What needs to be done: The answer should hold only the lines from the one containing "Q: The binder's Phe13" through the one containing "V57M overlaid on" in the entries below, copied exactly, without pictures.

Provided information:
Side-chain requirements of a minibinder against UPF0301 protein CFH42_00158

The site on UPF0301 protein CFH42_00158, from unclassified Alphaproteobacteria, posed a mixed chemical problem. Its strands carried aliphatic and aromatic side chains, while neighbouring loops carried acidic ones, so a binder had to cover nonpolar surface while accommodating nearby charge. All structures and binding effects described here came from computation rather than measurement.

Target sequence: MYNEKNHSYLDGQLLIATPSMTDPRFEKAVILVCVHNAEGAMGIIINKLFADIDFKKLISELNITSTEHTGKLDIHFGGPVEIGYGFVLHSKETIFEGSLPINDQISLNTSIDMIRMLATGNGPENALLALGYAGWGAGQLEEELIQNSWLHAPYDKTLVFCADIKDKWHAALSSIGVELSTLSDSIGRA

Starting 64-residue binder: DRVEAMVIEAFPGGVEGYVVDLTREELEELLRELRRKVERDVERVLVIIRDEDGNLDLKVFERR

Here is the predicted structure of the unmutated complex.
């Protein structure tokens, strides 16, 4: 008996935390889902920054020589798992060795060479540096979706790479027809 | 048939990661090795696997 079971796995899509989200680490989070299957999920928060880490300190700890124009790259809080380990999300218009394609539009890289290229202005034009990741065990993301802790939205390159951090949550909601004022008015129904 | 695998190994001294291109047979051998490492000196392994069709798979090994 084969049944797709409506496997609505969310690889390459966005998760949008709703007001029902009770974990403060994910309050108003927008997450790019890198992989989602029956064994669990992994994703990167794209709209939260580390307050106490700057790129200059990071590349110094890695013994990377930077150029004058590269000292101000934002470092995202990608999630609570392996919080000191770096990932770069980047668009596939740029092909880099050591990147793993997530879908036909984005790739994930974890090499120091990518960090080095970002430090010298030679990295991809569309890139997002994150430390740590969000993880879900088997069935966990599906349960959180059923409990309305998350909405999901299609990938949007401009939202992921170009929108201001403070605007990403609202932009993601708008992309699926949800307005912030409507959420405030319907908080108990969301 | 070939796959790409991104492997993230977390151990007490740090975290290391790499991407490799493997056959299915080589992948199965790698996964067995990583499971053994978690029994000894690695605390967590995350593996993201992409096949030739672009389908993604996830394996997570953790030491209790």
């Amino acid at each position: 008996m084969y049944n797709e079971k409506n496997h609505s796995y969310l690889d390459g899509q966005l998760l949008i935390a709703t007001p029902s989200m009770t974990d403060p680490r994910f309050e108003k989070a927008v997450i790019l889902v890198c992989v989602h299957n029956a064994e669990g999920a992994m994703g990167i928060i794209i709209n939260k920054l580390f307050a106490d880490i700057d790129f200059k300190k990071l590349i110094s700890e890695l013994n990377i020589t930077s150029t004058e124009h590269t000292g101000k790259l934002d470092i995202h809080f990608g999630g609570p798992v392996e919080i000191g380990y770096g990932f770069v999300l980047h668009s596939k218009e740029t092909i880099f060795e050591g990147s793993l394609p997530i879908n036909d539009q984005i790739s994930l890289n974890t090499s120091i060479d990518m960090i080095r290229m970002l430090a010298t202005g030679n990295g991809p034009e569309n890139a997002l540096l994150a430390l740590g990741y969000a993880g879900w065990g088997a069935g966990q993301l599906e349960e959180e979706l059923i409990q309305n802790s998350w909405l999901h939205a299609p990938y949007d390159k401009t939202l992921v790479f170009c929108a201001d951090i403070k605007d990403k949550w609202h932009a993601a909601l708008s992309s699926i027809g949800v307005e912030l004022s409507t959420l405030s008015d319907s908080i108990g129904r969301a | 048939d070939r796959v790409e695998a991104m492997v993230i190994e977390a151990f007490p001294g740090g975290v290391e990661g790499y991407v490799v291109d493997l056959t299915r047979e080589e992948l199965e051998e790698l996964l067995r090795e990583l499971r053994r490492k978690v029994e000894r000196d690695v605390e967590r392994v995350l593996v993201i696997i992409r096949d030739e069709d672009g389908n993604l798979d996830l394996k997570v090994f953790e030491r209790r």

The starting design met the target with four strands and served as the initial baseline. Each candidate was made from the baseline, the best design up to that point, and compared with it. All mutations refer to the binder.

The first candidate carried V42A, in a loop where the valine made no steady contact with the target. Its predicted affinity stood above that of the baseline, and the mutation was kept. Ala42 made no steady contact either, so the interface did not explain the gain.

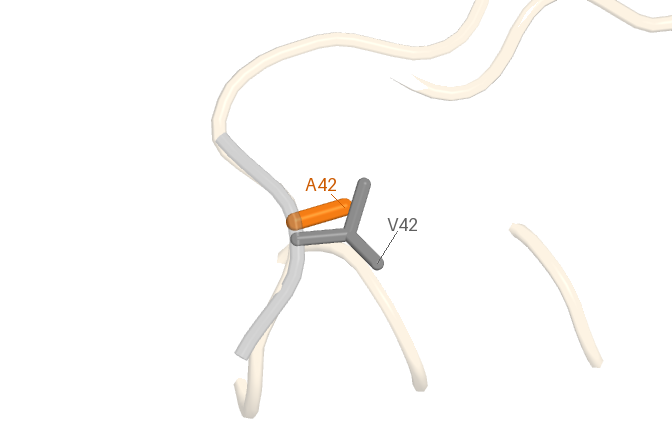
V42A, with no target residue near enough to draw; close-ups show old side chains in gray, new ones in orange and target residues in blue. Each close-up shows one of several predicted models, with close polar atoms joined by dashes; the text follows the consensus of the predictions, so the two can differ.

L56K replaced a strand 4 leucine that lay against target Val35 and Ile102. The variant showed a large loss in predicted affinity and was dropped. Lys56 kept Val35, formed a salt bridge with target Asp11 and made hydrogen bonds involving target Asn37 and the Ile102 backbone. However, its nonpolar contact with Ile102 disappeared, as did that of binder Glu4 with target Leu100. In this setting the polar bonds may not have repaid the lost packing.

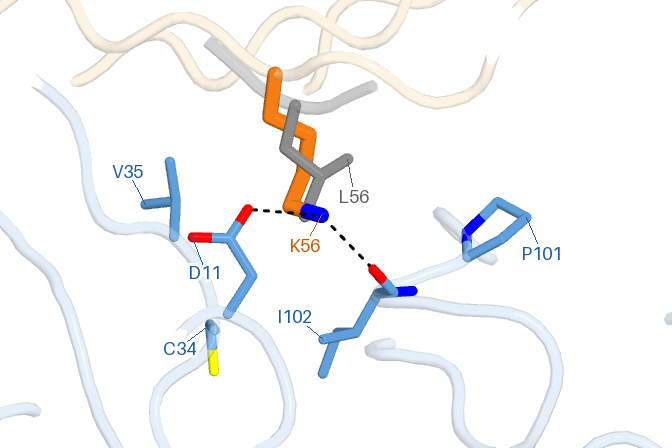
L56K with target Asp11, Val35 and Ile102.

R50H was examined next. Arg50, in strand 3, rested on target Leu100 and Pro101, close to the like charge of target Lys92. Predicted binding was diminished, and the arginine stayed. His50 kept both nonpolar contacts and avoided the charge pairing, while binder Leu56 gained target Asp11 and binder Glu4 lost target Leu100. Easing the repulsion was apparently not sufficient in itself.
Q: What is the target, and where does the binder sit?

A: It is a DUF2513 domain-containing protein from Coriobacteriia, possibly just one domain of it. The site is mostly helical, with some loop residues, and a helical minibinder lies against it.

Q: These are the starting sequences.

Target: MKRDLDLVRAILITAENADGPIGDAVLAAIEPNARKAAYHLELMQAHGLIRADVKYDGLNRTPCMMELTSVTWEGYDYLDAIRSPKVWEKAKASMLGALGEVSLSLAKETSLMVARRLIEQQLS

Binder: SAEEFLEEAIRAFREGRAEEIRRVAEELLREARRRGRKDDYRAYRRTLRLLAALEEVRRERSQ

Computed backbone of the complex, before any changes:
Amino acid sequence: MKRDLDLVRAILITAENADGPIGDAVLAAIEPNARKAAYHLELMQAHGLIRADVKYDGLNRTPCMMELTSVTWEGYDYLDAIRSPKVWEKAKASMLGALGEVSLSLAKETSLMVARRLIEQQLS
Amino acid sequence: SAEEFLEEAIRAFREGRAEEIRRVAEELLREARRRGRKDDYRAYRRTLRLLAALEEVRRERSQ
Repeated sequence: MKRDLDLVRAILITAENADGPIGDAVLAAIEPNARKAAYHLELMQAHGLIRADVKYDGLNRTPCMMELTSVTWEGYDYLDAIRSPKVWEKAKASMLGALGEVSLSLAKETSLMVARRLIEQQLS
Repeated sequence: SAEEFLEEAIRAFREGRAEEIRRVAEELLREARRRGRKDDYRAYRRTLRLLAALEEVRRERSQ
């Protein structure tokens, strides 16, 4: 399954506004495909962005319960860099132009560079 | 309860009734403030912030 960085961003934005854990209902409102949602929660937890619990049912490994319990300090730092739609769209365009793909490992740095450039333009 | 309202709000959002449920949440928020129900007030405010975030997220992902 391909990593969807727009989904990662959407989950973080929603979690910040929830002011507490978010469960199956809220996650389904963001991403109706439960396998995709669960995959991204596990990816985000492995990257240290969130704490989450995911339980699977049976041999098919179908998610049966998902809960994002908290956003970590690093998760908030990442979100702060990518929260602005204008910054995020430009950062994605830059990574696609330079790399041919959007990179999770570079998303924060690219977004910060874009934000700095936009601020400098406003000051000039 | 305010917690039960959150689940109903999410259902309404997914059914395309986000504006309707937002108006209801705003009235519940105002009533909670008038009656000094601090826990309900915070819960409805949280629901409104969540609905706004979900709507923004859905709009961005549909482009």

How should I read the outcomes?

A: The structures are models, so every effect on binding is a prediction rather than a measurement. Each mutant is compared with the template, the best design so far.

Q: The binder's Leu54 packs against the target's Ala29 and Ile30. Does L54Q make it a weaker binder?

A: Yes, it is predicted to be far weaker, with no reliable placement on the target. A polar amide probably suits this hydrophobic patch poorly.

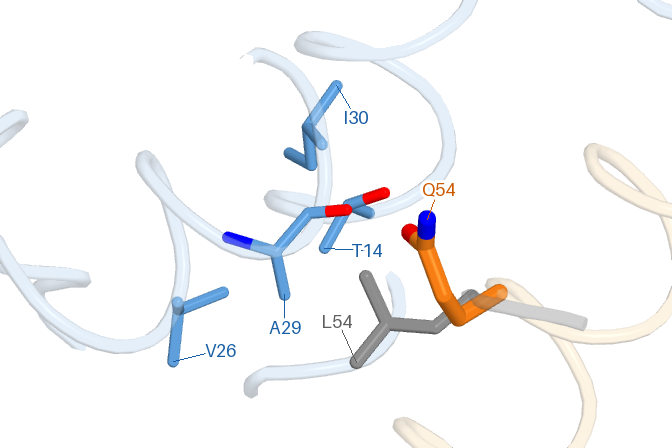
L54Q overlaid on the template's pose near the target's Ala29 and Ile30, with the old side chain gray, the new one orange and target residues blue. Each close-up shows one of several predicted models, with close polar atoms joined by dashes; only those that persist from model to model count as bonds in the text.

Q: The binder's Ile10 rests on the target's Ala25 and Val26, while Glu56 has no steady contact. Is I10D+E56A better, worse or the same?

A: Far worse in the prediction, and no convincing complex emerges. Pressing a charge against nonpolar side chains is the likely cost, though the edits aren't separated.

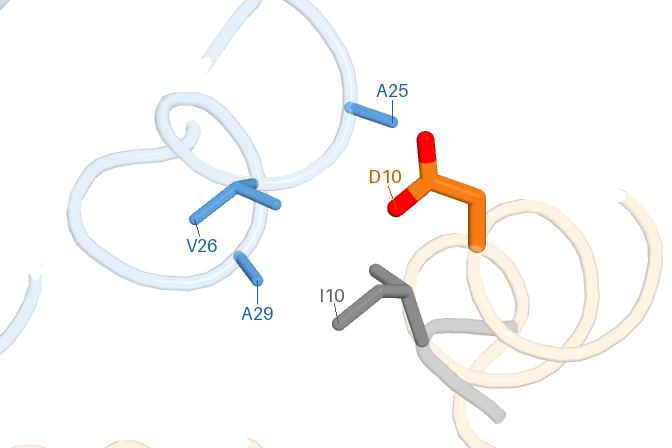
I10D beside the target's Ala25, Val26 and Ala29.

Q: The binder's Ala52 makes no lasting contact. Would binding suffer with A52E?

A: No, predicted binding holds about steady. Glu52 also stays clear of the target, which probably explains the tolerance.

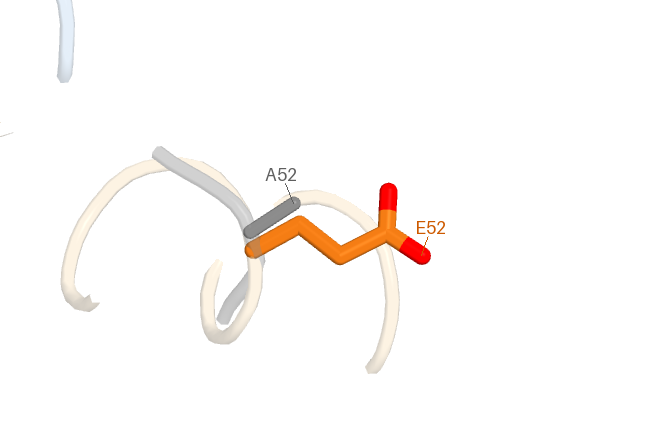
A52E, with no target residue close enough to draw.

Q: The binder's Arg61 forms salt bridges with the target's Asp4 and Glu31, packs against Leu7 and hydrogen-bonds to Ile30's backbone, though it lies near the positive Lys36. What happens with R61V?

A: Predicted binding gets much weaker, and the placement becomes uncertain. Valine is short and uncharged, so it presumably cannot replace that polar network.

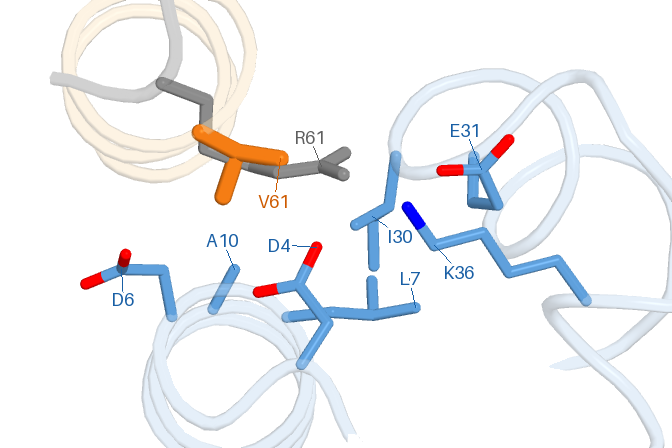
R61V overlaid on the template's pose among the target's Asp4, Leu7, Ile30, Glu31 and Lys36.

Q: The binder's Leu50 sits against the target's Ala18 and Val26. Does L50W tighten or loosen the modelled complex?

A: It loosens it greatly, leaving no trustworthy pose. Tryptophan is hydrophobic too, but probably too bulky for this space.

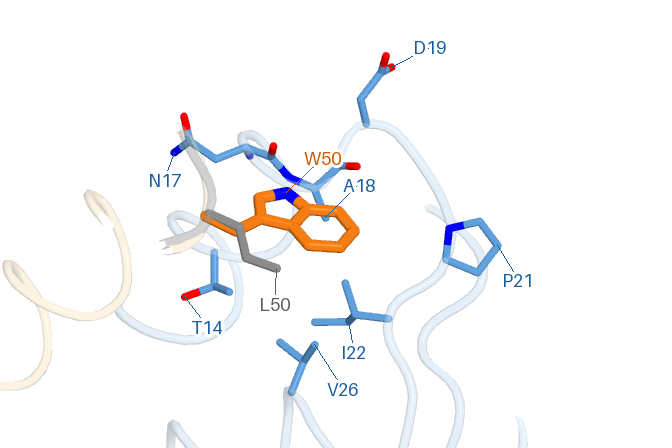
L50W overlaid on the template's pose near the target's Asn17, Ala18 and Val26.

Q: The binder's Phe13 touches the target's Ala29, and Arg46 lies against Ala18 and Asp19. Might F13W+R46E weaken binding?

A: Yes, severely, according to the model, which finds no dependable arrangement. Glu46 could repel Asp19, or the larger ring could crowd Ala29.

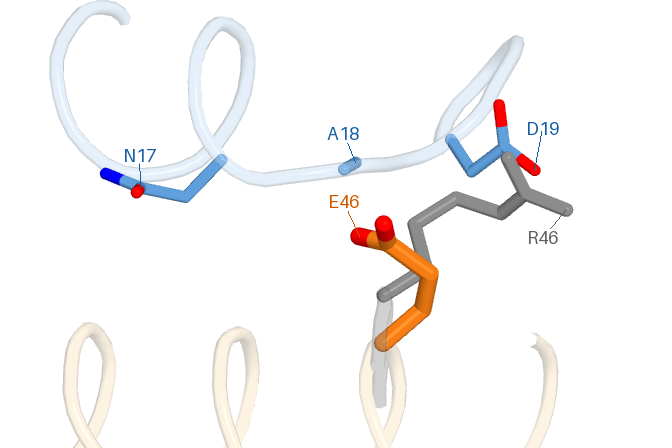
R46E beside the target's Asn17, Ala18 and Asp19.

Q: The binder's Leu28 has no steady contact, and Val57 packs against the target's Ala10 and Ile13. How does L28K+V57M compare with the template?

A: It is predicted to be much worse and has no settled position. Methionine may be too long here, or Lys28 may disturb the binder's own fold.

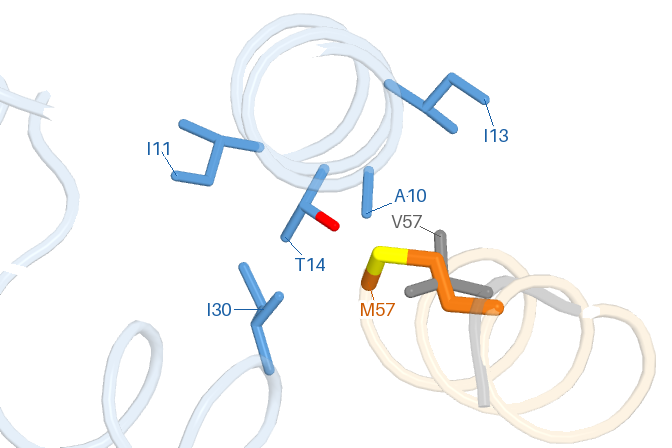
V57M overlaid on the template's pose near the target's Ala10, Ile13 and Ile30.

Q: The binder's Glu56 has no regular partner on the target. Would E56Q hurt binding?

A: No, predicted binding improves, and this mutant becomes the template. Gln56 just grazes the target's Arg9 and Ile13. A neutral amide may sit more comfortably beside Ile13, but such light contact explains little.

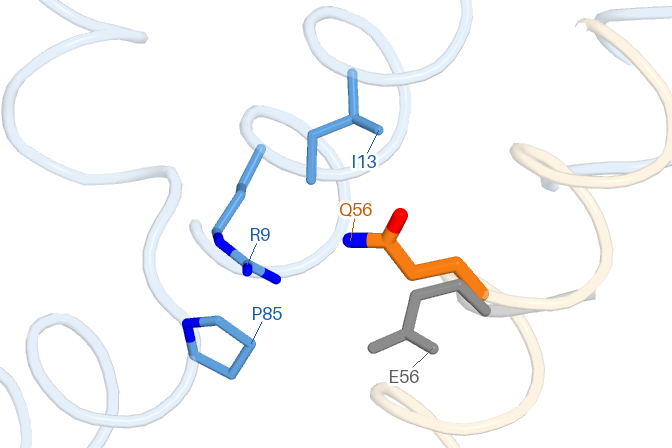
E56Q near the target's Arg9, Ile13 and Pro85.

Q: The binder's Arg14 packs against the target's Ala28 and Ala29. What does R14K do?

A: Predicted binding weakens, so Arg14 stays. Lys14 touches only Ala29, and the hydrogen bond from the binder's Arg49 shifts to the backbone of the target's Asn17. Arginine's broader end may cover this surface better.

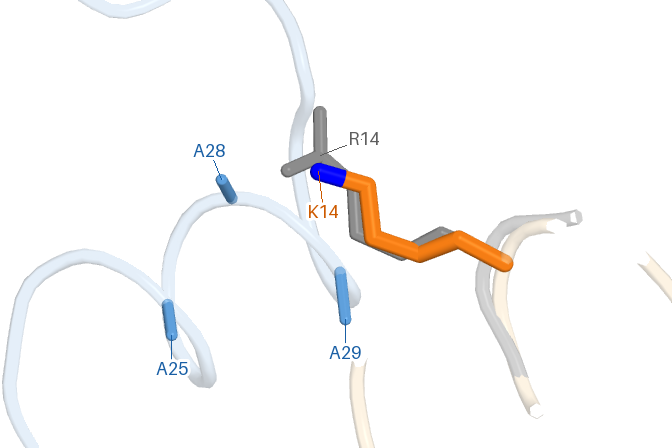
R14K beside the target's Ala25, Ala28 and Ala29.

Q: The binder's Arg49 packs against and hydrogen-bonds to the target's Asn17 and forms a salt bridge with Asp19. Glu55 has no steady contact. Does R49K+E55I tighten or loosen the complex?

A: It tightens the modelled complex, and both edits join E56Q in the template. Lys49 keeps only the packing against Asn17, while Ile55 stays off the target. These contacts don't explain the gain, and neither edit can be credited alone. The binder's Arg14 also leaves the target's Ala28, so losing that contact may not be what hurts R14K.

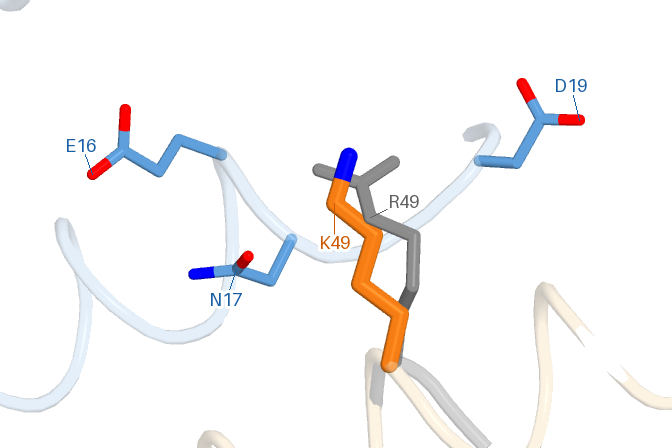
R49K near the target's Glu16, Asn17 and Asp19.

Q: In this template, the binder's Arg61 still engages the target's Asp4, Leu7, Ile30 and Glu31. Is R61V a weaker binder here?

Answer box:
Q: The binder's Phe13 touches the target's Ala29, and Arg46 lies against Ala18 and Asp19. Might F13W+R46E weaken binding?

A: Yes, severely, according to the model, which finds no dependable arrangement. Glu46 could repel Asp19, or the larger ring could crowd Ala29.

R46E beside the target's Asn17, Ala18 and Asp19.

Q: The binder's Leu28 has no steady contact, and Val57 packs against the target's Ala10 and Ile13. How does L28K+V57M compare with the template?

A: It is predicted to be much worse and has no settled position. Methionine may be too long here, or Lys28 may disturb the binder's own fold.

V57M overlaid on the template's pose near the target's Ala10, Ile13 and Ile30.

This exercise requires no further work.